┌─ Material provided
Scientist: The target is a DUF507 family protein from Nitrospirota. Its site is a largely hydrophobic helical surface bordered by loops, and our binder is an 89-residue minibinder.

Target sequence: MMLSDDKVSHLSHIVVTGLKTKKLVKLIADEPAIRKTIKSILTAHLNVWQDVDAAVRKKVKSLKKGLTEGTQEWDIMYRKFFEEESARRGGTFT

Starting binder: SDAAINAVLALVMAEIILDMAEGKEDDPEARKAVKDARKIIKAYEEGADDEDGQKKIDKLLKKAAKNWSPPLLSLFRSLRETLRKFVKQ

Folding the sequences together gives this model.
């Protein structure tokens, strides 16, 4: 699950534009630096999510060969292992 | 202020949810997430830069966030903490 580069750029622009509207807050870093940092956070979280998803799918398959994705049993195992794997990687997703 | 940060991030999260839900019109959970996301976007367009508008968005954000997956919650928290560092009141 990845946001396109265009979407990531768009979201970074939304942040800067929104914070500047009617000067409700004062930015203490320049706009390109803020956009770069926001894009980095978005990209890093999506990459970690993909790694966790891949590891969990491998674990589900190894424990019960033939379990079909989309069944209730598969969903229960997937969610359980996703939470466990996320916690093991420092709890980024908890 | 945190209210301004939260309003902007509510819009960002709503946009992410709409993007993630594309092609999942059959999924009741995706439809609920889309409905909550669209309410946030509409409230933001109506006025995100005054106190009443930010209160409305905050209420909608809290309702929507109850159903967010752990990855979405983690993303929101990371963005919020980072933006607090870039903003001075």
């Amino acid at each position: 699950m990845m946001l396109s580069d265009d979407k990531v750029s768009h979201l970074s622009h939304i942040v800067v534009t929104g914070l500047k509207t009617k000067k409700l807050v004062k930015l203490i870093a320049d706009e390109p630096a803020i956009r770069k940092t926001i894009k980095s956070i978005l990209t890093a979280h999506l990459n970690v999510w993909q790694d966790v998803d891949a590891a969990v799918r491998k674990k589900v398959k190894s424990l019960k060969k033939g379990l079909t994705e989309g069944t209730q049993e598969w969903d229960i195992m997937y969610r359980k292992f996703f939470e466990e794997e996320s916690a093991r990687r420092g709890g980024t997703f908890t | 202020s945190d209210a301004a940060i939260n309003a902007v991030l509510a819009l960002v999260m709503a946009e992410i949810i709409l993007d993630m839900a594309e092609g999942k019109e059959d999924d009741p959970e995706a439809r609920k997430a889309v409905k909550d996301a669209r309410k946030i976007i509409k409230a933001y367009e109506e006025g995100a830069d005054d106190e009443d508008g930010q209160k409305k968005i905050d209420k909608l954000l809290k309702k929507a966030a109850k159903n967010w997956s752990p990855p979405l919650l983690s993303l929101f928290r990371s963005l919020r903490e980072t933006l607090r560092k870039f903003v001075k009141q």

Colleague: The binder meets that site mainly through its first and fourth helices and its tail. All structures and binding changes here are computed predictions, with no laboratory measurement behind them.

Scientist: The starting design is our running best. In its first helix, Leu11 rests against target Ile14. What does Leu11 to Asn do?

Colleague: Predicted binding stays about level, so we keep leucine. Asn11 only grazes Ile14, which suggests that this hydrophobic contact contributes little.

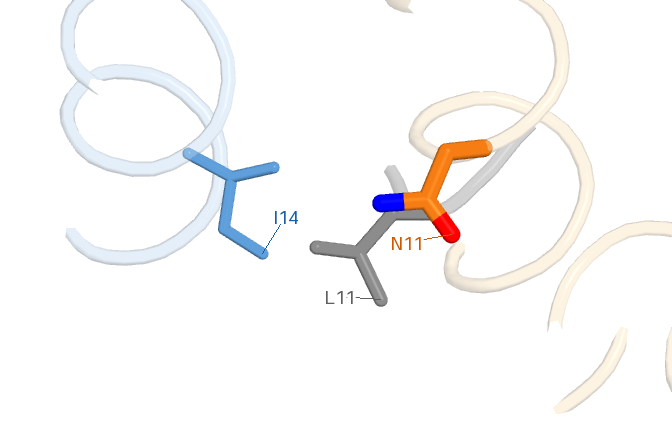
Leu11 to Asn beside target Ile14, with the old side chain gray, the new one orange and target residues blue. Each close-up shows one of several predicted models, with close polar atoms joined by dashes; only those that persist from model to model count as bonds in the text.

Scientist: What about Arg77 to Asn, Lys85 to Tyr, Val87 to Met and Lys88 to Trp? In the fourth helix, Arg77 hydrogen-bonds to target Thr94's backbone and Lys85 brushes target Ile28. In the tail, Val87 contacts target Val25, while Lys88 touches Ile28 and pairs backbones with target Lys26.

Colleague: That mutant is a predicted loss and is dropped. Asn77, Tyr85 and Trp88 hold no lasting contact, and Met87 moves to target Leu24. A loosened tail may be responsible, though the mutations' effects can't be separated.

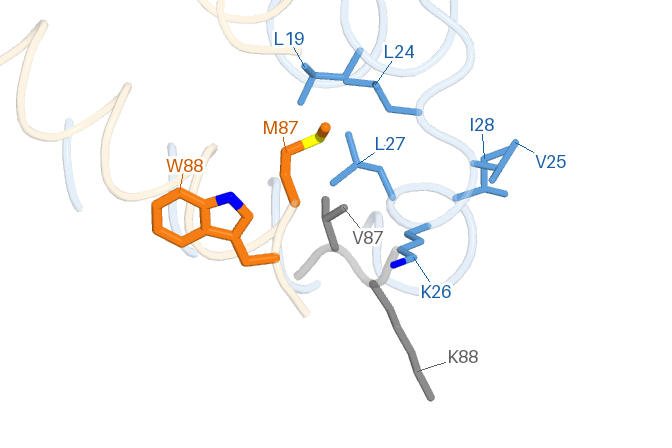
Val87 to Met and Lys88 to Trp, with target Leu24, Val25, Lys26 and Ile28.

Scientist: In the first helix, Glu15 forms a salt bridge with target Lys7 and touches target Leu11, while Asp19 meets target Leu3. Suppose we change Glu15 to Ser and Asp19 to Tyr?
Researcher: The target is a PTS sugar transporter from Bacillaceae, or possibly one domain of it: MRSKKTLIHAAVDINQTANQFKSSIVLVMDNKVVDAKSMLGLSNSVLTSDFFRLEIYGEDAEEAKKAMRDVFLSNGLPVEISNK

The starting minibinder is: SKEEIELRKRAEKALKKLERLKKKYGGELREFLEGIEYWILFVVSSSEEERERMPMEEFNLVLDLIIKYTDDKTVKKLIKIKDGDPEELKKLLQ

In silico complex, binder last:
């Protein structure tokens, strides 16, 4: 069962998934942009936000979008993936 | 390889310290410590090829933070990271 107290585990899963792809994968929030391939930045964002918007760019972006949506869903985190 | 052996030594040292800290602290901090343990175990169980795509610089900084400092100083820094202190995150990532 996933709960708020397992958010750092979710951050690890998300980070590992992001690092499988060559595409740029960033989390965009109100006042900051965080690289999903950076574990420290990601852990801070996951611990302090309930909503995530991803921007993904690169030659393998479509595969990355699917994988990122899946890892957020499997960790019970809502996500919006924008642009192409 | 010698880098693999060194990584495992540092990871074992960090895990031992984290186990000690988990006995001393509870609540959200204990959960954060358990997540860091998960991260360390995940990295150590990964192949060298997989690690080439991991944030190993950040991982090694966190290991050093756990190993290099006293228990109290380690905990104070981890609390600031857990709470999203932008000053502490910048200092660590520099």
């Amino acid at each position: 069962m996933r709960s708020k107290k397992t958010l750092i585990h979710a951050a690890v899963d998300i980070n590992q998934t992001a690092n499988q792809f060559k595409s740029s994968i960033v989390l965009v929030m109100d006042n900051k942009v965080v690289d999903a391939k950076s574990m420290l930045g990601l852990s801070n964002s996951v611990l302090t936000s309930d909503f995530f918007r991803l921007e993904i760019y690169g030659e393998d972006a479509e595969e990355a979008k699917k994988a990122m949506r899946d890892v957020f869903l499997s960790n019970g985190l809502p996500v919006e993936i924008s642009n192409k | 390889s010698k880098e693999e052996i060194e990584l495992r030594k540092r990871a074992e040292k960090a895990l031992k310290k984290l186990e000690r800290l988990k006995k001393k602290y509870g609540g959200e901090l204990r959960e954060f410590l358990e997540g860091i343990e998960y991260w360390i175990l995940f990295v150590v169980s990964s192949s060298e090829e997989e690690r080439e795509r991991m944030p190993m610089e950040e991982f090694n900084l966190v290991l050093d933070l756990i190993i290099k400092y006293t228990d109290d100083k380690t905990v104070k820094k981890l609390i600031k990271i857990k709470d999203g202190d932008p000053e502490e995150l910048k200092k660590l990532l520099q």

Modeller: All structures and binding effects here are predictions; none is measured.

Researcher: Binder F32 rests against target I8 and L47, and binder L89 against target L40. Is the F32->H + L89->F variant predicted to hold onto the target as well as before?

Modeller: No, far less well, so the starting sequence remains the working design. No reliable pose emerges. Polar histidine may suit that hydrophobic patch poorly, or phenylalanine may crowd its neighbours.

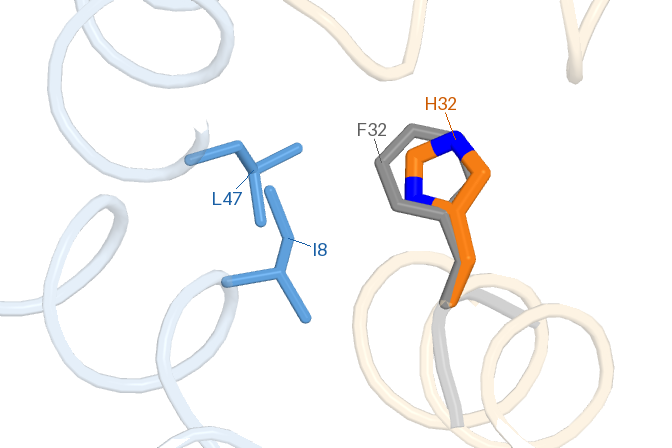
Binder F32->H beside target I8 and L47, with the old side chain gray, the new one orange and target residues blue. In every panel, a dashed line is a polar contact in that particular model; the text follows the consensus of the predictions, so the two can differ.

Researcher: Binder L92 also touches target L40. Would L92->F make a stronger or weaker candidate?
└─
- [Assignment]: Nothing but an exact copy of the lines from the start of the entries through the line containing "Folding the sequences" belongs in the response.

- [Your response]:
Scientist: The target is a DUF507 family protein from Nitrospirota. Its site is a largely hydrophobic helical surface bordered by loops, and our binder is an 89-residue minibinder.

Target sequence: MMLSDDKVSHLSHIVVTGLKTKKLVKLIADEPAIRKTIKSILTAHLNVWQDVDAAVRKKVKSLKKGLTEGTQEWDIMYRKFFEEESARRGGTFT

Starting binder: SDAAINAVLALVMAEIILDMAEGKEDDPEARKAVKDARKIIKAYEEGADDEDGQKKIDKLLKKAAKNWSPPLLSLFRSLRETLRKFVKQ

Folding the sequences together gives this model.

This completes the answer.